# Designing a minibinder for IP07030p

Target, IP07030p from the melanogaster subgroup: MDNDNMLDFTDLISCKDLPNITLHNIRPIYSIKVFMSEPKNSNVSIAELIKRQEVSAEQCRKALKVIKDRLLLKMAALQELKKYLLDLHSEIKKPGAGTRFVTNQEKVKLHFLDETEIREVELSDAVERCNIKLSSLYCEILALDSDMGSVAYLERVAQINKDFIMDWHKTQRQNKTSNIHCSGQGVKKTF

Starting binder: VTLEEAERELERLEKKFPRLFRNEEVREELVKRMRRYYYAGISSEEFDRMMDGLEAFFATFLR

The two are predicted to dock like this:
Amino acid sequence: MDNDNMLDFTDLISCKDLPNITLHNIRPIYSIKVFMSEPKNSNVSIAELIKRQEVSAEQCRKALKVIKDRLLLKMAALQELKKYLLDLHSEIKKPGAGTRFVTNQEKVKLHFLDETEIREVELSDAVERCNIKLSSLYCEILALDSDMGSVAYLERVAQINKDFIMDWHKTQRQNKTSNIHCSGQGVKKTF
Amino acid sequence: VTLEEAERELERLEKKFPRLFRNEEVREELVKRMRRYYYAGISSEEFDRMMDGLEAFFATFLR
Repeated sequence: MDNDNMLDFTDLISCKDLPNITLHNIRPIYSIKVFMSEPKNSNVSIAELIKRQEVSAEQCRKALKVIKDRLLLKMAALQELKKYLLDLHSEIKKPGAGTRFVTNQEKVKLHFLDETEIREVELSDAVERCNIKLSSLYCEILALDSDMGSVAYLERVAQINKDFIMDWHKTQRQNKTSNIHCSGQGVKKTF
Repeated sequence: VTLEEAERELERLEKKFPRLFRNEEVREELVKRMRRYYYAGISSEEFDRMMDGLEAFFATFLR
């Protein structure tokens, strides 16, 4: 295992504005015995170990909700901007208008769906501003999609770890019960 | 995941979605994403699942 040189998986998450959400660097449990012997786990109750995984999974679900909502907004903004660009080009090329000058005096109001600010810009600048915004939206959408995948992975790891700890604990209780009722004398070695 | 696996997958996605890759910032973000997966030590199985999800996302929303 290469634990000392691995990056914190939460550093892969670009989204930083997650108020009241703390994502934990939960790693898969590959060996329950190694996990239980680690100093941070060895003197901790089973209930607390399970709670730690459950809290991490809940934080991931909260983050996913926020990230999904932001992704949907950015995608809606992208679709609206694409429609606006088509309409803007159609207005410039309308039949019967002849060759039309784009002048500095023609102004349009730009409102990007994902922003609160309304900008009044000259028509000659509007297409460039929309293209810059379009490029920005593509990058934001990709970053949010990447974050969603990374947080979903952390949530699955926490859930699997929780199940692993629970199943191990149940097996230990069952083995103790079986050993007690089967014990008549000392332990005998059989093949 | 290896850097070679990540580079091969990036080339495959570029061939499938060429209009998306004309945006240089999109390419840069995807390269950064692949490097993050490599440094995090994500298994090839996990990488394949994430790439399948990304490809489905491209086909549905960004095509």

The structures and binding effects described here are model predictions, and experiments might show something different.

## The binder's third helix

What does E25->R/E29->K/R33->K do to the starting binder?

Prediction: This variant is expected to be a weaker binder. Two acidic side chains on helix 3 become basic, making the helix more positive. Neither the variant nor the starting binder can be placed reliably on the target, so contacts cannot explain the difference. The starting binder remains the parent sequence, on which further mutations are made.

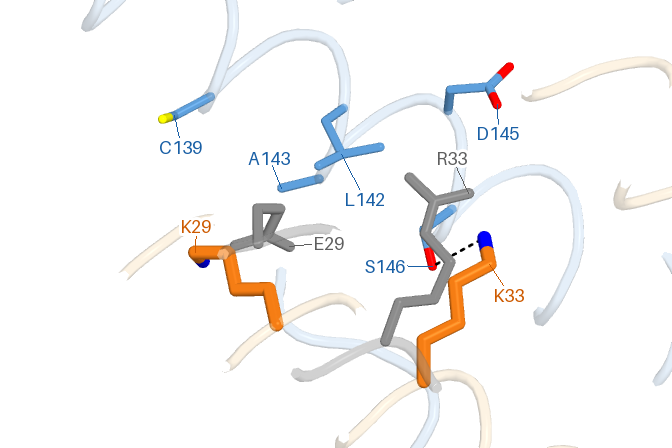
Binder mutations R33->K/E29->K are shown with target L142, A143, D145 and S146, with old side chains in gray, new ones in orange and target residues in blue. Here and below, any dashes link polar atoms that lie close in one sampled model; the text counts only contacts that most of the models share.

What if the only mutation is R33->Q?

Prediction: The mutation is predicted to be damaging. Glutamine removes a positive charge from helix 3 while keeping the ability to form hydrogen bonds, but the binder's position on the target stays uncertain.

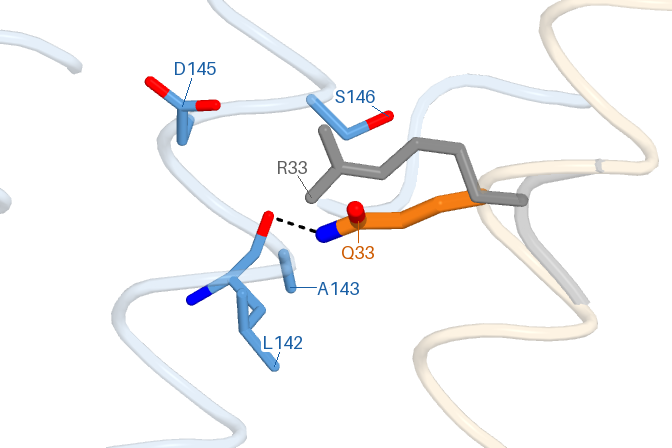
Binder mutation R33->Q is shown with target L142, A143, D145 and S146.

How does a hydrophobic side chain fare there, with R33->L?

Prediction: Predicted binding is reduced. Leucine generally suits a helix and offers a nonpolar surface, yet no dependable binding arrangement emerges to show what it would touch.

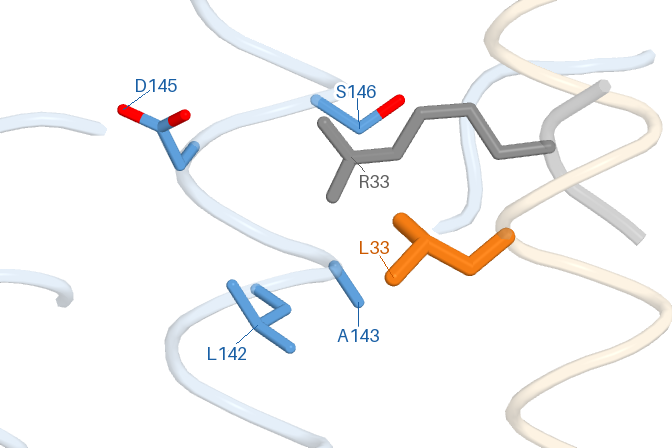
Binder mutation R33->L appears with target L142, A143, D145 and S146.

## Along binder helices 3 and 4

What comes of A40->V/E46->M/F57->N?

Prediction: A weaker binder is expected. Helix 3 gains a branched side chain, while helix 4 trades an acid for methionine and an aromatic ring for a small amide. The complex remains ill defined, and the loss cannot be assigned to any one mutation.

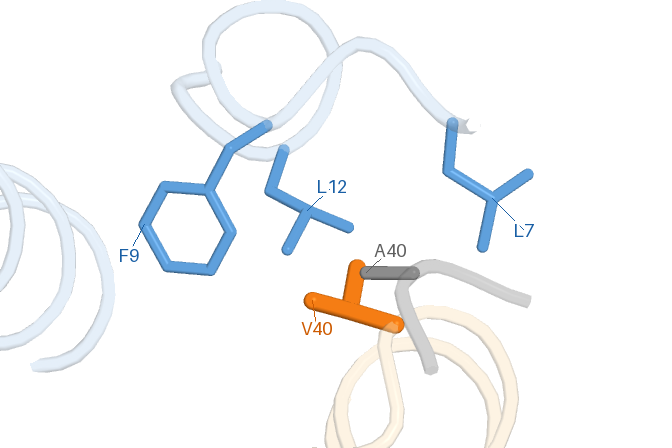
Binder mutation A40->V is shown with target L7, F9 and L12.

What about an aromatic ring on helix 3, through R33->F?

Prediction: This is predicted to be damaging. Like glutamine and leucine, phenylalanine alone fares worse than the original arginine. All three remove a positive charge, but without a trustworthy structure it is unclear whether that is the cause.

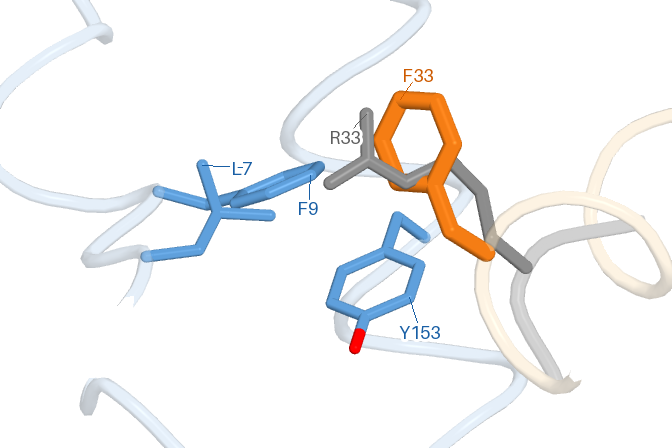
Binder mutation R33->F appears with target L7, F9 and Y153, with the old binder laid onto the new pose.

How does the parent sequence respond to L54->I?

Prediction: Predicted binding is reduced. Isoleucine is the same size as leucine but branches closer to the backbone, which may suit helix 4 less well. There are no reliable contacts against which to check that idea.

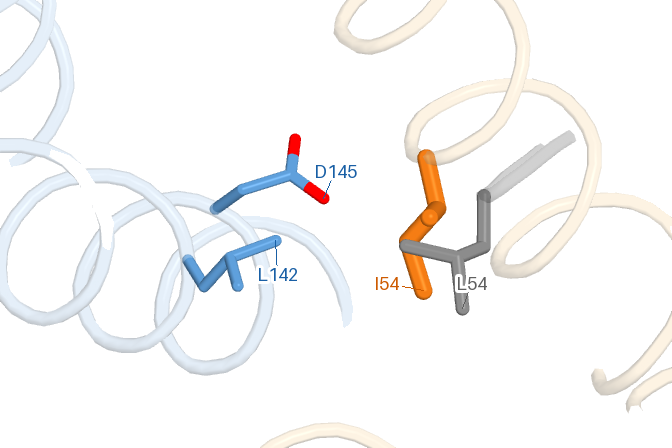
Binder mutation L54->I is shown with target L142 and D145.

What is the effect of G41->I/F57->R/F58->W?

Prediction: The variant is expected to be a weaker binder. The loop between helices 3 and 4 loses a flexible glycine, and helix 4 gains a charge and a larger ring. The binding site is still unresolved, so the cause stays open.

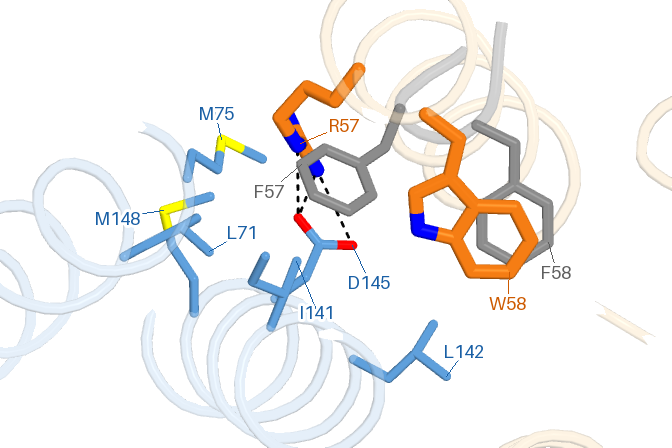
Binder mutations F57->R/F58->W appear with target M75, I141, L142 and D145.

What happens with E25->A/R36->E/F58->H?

--

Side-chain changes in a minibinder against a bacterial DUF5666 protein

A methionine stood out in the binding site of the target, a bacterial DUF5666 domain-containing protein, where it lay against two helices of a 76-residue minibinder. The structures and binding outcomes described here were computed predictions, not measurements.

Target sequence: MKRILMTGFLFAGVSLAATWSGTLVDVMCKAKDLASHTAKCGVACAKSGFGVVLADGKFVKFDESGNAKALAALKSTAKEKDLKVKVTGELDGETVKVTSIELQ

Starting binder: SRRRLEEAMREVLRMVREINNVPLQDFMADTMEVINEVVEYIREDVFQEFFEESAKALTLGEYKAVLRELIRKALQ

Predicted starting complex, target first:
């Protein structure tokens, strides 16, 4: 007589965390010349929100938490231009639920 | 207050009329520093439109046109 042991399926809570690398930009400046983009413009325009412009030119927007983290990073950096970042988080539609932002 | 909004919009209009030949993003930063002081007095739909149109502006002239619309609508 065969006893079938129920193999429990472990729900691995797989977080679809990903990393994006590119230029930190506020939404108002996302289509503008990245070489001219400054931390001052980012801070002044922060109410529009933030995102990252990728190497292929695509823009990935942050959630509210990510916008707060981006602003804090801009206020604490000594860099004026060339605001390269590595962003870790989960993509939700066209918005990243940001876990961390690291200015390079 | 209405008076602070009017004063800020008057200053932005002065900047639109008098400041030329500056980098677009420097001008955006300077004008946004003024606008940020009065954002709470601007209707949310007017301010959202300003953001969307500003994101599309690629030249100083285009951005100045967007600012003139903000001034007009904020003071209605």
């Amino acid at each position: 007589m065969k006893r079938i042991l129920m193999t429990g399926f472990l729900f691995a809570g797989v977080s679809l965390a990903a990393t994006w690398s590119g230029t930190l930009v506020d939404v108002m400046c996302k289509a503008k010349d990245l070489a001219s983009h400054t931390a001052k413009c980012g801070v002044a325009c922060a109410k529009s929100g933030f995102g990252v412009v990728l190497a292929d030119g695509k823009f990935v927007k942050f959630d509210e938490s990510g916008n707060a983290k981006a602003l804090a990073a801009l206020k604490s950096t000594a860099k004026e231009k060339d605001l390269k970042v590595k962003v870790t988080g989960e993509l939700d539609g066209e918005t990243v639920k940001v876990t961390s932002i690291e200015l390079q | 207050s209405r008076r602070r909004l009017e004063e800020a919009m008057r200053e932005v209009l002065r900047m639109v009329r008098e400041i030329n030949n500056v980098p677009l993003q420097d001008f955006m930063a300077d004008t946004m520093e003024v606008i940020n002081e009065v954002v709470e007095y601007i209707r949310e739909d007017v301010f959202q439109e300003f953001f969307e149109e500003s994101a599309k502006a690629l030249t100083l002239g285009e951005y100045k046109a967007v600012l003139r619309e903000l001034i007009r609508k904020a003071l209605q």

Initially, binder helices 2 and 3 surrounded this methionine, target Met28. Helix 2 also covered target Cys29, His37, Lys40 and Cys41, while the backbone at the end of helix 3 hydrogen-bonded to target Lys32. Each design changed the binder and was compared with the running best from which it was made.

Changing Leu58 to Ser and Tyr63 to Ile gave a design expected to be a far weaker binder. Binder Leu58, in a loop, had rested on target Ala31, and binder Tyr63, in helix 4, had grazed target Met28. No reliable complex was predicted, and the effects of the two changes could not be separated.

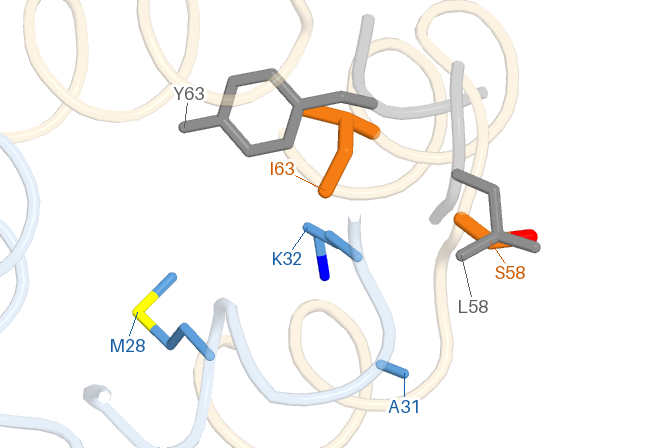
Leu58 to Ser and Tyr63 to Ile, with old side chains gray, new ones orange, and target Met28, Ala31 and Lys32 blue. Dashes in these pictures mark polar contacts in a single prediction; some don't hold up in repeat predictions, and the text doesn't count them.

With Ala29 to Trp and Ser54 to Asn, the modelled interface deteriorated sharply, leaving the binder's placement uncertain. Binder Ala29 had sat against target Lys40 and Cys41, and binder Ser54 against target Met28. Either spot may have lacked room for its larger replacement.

* * *

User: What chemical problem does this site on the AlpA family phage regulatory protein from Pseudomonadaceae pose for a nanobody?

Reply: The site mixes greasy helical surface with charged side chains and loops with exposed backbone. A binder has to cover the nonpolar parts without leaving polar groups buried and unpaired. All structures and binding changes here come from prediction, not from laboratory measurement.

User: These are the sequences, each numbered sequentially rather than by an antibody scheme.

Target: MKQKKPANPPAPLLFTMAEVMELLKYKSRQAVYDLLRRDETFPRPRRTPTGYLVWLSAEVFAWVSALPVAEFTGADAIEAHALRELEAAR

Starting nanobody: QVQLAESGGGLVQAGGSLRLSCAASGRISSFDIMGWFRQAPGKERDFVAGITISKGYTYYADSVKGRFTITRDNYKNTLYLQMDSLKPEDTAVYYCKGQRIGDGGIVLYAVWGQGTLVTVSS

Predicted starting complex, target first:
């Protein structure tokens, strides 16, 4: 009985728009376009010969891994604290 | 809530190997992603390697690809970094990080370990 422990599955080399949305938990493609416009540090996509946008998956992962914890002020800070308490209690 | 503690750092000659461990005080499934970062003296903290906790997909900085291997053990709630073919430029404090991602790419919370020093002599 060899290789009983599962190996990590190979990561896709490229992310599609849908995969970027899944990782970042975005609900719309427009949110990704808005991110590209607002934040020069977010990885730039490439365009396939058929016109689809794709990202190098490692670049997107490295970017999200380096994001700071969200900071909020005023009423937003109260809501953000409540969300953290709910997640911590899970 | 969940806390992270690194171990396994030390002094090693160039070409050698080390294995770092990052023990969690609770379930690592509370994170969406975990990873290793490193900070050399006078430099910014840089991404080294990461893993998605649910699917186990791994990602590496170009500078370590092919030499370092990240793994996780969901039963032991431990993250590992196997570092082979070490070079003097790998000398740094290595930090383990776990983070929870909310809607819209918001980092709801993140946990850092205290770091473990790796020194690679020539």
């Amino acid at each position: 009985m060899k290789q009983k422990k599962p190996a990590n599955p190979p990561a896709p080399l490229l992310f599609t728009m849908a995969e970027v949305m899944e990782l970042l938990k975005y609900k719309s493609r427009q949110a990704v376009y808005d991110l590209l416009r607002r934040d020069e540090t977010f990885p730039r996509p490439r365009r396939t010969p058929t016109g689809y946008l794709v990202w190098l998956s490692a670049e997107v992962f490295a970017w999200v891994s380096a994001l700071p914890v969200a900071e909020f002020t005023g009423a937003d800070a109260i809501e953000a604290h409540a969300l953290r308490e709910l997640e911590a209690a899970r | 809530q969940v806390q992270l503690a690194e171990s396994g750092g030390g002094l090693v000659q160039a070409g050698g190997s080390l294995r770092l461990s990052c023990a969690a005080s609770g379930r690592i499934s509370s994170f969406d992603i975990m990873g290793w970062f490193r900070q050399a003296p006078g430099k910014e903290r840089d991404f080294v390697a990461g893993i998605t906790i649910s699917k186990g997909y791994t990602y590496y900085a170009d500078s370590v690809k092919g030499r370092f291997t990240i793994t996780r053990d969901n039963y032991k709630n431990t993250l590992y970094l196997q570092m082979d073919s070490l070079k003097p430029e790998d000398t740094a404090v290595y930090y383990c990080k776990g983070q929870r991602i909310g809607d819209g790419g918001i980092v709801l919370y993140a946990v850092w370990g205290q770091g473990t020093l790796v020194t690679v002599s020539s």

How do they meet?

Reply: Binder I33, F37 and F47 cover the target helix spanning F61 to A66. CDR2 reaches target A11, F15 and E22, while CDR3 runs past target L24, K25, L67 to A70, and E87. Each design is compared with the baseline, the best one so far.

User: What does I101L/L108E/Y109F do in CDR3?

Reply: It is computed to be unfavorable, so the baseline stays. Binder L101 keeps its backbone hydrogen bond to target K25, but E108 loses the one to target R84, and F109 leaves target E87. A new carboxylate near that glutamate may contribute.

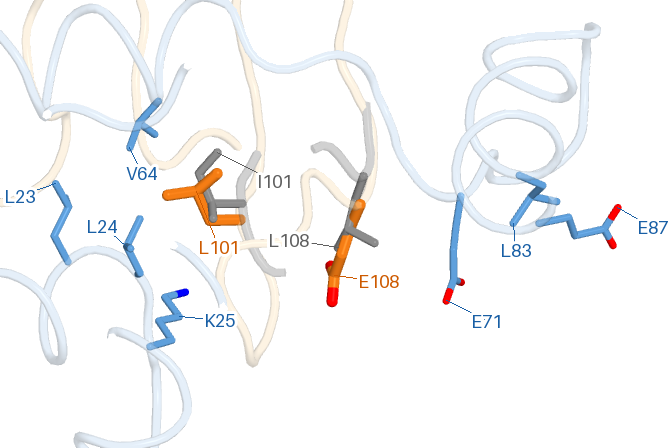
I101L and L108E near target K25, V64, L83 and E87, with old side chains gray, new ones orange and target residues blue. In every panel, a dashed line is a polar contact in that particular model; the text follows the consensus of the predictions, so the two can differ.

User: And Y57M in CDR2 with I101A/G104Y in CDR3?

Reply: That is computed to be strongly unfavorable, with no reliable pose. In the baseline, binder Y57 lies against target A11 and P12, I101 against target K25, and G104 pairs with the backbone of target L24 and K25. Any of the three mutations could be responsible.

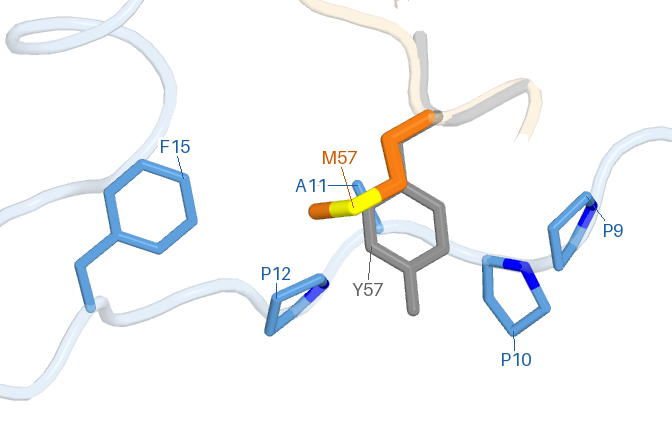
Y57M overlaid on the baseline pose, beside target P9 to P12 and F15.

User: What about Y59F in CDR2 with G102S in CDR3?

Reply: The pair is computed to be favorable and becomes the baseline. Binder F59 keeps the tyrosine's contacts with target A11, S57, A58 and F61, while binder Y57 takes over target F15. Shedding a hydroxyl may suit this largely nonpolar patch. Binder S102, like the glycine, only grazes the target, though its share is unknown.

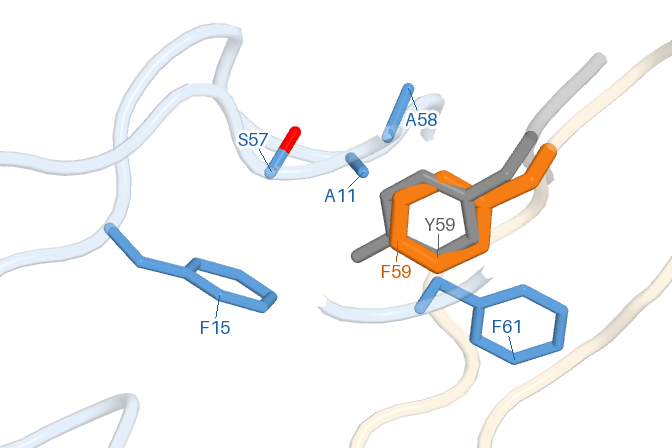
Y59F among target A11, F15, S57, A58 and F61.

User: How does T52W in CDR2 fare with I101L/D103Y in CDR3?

YOUR GOAL = Find the line with "Reply: Binder I33, F37" in the entries above. Set down exactly every line from it up to and including the line with "User: What about", images excluded.

THE ANSWER =
Reply: Binder I33, F37 and F47 cover the target helix spanning F61 to A66. CDR2 reaches target A11, F15 and E22, while CDR3 runs past target L24, K25, L67 to A70, and E87. Each design is compared with the baseline, the best one so far.

User: What does I101L/L108E/Y109F do in CDR3?

Reply: It is computed to be unfavorable, so the baseline stays. Binder L101 keeps its backbone hydrogen bond to target K25, but E108 loses the one to target R84, and F109 leaves target E87. A new carboxylate near that glutamate may contribute.

I101L and L108E near target K25, V64, L83 and E87, with old side chains gray, new ones orange and target residues blue. In every panel, a dashed line is a polar contact in that particular model; the text follows the consensus of the predictions, so the two can differ.

User: And Y57M in CDR2 with I101A/G104Y in CDR3?

Reply: That is computed to be strongly unfavorable, with no reliable pose. In the baseline, binder Y57 lies against target A11 and P12, I101 against target K25, and G104 pairs with the backbone of target L24 and K25. Any of the three mutations could be responsible.

Y57M overlaid on the baseline pose, beside target P9 to P12 and F15.

User: What about Y59F in CDR2 with G102S in CDR3?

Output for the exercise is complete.